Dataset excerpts
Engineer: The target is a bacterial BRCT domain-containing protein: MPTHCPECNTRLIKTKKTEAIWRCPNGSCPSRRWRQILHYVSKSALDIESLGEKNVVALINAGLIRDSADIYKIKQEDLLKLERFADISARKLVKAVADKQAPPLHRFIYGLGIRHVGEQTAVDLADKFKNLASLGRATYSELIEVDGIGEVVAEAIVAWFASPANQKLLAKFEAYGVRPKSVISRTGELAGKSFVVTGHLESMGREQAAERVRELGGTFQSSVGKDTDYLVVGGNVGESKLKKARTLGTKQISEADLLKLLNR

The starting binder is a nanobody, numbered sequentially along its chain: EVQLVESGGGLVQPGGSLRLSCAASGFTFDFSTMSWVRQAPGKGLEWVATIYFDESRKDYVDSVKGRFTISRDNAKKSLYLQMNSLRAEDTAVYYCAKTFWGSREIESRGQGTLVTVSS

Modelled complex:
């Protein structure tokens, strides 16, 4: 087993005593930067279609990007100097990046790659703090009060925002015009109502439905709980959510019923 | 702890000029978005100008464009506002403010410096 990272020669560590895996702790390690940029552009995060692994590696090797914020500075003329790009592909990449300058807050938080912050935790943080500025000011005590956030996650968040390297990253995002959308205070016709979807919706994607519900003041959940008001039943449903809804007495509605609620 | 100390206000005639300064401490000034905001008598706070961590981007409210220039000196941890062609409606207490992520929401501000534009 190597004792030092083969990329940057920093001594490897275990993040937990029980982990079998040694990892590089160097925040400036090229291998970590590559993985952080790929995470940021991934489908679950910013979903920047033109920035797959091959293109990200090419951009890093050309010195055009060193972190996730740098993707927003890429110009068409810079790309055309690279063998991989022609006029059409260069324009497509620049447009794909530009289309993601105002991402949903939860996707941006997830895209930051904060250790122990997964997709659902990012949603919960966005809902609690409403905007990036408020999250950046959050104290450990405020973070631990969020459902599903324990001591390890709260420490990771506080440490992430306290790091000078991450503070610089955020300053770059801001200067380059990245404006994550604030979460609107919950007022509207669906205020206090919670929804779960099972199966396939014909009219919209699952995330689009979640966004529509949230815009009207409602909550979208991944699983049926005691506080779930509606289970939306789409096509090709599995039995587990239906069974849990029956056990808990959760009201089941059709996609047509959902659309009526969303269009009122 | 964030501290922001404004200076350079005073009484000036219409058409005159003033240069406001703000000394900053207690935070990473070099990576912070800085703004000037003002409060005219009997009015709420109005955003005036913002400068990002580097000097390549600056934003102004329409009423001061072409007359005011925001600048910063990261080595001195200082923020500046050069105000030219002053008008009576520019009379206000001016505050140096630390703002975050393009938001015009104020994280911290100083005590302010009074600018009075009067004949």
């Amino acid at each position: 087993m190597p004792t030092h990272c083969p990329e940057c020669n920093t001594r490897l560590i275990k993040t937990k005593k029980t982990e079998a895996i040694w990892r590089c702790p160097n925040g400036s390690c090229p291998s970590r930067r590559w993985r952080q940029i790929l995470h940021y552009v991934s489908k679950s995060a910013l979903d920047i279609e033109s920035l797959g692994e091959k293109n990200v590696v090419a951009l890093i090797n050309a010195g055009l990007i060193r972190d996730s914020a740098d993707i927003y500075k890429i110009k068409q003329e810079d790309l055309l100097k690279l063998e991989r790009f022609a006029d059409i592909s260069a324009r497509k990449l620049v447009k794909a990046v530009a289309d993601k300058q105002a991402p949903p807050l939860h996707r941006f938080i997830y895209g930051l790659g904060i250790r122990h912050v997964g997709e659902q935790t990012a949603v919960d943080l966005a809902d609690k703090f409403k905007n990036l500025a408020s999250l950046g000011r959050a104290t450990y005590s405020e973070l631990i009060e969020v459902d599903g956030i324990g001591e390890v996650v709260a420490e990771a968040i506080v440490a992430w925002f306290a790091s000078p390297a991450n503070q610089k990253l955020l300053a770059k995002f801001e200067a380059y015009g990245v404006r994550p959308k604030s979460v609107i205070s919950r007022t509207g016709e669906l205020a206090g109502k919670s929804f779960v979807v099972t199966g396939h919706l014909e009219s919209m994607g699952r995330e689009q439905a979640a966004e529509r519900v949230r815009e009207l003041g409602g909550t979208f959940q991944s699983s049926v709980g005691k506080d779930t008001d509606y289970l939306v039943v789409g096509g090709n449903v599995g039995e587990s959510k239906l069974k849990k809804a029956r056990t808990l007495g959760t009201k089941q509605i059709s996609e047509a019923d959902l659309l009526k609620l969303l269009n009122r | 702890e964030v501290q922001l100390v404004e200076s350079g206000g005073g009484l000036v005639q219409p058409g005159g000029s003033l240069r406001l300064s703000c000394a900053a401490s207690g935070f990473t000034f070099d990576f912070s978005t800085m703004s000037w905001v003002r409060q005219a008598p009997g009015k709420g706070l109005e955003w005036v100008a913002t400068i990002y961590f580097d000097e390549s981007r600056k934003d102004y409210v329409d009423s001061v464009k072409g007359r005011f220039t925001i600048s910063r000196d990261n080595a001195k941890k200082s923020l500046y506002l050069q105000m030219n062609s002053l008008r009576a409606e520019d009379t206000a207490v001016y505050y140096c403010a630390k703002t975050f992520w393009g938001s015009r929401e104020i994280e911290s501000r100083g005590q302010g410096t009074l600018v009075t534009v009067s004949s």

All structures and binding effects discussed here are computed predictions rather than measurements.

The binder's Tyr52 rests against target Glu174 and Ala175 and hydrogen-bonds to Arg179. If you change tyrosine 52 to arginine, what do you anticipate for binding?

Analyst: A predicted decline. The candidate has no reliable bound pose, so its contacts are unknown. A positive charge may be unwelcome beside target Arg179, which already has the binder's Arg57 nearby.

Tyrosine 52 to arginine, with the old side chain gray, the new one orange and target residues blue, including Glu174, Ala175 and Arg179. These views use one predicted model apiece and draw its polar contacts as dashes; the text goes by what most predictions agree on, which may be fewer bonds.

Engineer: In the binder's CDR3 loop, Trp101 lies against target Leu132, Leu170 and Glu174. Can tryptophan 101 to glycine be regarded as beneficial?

THE TASK — Would you reproduce every record above exactly as it appears?

RESPONSE TO THIS TASK —
Engineer: The target is a bacterial BRCT domain-containing protein: MPTHCPECNTRLIKTKKTEAIWRCPNGSCPSRRWRQILHYVSKSALDIESLGEKNVVALINAGLIRDSADIYKIKQEDLLKLERFADISARKLVKAVADKQAPPLHRFIYGLGIRHVGEQTAVDLADKFKNLASLGRATYSELIEVDGIGEVVAEAIVAWFASPANQKLLAKFEAYGVRPKSVISRTGELAGKSFVVTGHLESMGREQAAERVRELGGTFQSSVGKDTDYLVVGGNVGESKLKKARTLGTKQISEADLLKLLNR

The starting binder is a nanobody, numbered sequentially along its chain: EVQLVESGGGLVQPGGSLRLSCAASGFTFDFSTMSWVRQAPGKGLEWVATIYFDESRKDYVDSVKGRFTISRDNAKKSLYLQMNSLRAEDTAVYYCAKTFWGSREIESRGQGTLVTVSS

Modelled complex:
């Protein structure tokens, strides 16, 4: 087993005593930067279609990007100097990046790659703090009060925002015009109502439905709980959510019923 | 702890000029978005100008464009506002403010410096 990272020669560590895996702790390690940029552009995060692994590696090797914020500075003329790009592909990449300058807050938080912050935790943080500025000011005590956030996650968040390297990253995002959308205070016709979807919706994607519900003041959940008001039943449903809804007495509605609620 | 100390206000005639300064401490000034905001008598706070961590981007409210220039000196941890062609409606207490992520929401501000534009 190597004792030092083969990329940057920093001594490897275990993040937990029980982990079998040694990892590089160097925040400036090229291998970590590559993985952080790929995470940021991934489908679950910013979903920047033109920035797959091959293109990200090419951009890093050309010195055009060193972190996730740098993707927003890429110009068409810079790309055309690279063998991989022609006029059409260069324009497509620049447009794909530009289309993601105002991402949903939860996707941006997830895209930051904060250790122990997964997709659902990012949603919960966005809902609690409403905007990036408020999250950046959050104290450990405020973070631990969020459902599903324990001591390890709260420490990771506080440490992430306290790091000078991450503070610089955020300053770059801001200067380059990245404006994550604030979460609107919950007022509207669906205020206090919670929804779960099972199966396939014909009219919209699952995330689009979640966004529509949230815009009207409602909550979208991944699983049926005691506080779930509606289970939306789409096509090709599995039995587990239906069974849990029956056990808990959760009201089941059709996609047509959902659309009526969303269009009122 | 964030501290922001404004200076350079005073009484000036219409058409005159003033240069406001703000000394900053207690935070990473070099990576912070800085703004000037003002409060005219009997009015709420109005955003005036913002400068990002580097000097390549600056934003102004329409009423001061072409007359005011925001600048910063990261080595001195200082923020500046050069105000030219002053008008009576520019009379206000001016505050140096630390703002975050393009938001015009104020994280911290100083005590302010009074600018009075009067004949």
């Amino acid at each position: 087993m190597p004792t030092h990272c083969p990329e940057c020669n920093t001594r490897l560590i275990k993040t937990k005593k029980t982990e079998a895996i040694w990892r590089c702790p160097n925040g400036s390690c090229p291998s970590r930067r590559w993985r952080q940029i790929l995470h940021y552009v991934s489908k679950s995060a910013l979903d920047i279609e033109s920035l797959g692994e091959k293109n990200v590696v090419a951009l890093i090797n050309a010195g055009l990007i060193r972190d996730s914020a740098d993707i927003y500075k890429i110009k068409q003329e810079d790309l055309l100097k690279l063998e991989r790009f022609a006029d059409i592909s260069a324009r497509k990449l620049v447009k794909a990046v530009a289309d993601k300058q105002a991402p949903p807050l939860h996707r941006f938080i997830y895209g930051l790659g904060i250790r122990h912050v997964g997709e659902q935790t990012a949603v919960d943080l966005a809902d609690k703090f409403k905007n990036l500025a408020s999250l950046g000011r959050a104290t450990y005590s405020e973070l631990i009060e969020v459902d599903g956030i324990g001591e390890v996650v709260a420490e990771a968040i506080v440490a992430w925002f306290a790091s000078p390297a991450n503070q610089k990253l955020l300053a770059k995002f801001e200067a380059y015009g990245v404006r994550p959308k604030s979460v609107i205070s919950r007022t509207g016709e669906l205020a206090g109502k919670s929804f779960v979807v099972t199966g396939h919706l014909e009219s919209m994607g699952r995330e689009q439905a979640a966004e529509r519900v949230r815009e009207l003041g409602g909550t979208f959940q991944s699983s049926v709980g005691k506080d779930t008001d509606y289970l939306v039943v789409g096509g090709n449903v599995g039995e587990s959510k239906l069974k849990k809804a029956r056990t808990l007495g959760t009201k089941q509605i059709s996609e047509a019923d959902l659309l009526k609620l969303l269009n009122r | 702890e964030v501290q922001l100390v404004e200076s350079g206000g005073g009484l000036v005639q219409p058409g005159g000029s003033l240069r406001l300064s703000c000394a900053a401490s207690g935070f990473t000034f070099d990576f912070s978005t800085m703004s000037w905001v003002r409060q005219a008598p009997g009015k709420g706070l109005e955003w005036v100008a913002t400068i990002y961590f580097d000097e390549s981007r600056k934003d102004y409210v329409d009423s001061v464009k072409g007359r005011f220039t925001i600048s910063r000196d990261n080595a001195k941890k200082s923020l500046y506002l050069q105000m030219n062609s002053l008008r009576a409606e520019d009379t206000a207490v001016y505050y140096c403010a630390k703002t975050f992520w393009g938001s015009r929401e104020i994280e911290s501000r100083g005590q302010g410096t009074l600018v009075t534009v009067s004949s």

All structures and binding effects discussed here are computed predictions rather than measurements.

The binder's Tyr52 rests against target Glu174 and Ala175 and hydrogen-bonds to Arg179. If you change tyrosine 52 to arginine, what do you anticipate for binding?

Analyst: A predicted decline. The candidate has no reliable bound pose, so its contacts are unknown. A positive charge may be unwelcome beside target Arg179, which already has the binder's Arg57 nearby.

Tyrosine 52 to arginine, with the old side chain gray, the new one orange and target residues blue, including Glu174, Ala175 and Arg179. These views use one predicted model apiece and draw its polar contacts as dashes; the text goes by what most predictions agree on, which may be fewer bonds.

Engineer: In the binder's CDR3 loop, Trp101 lies against target Leu132, Leu170 and Glu174. Can tryptophan 101 to glycine be regarded as beneficial?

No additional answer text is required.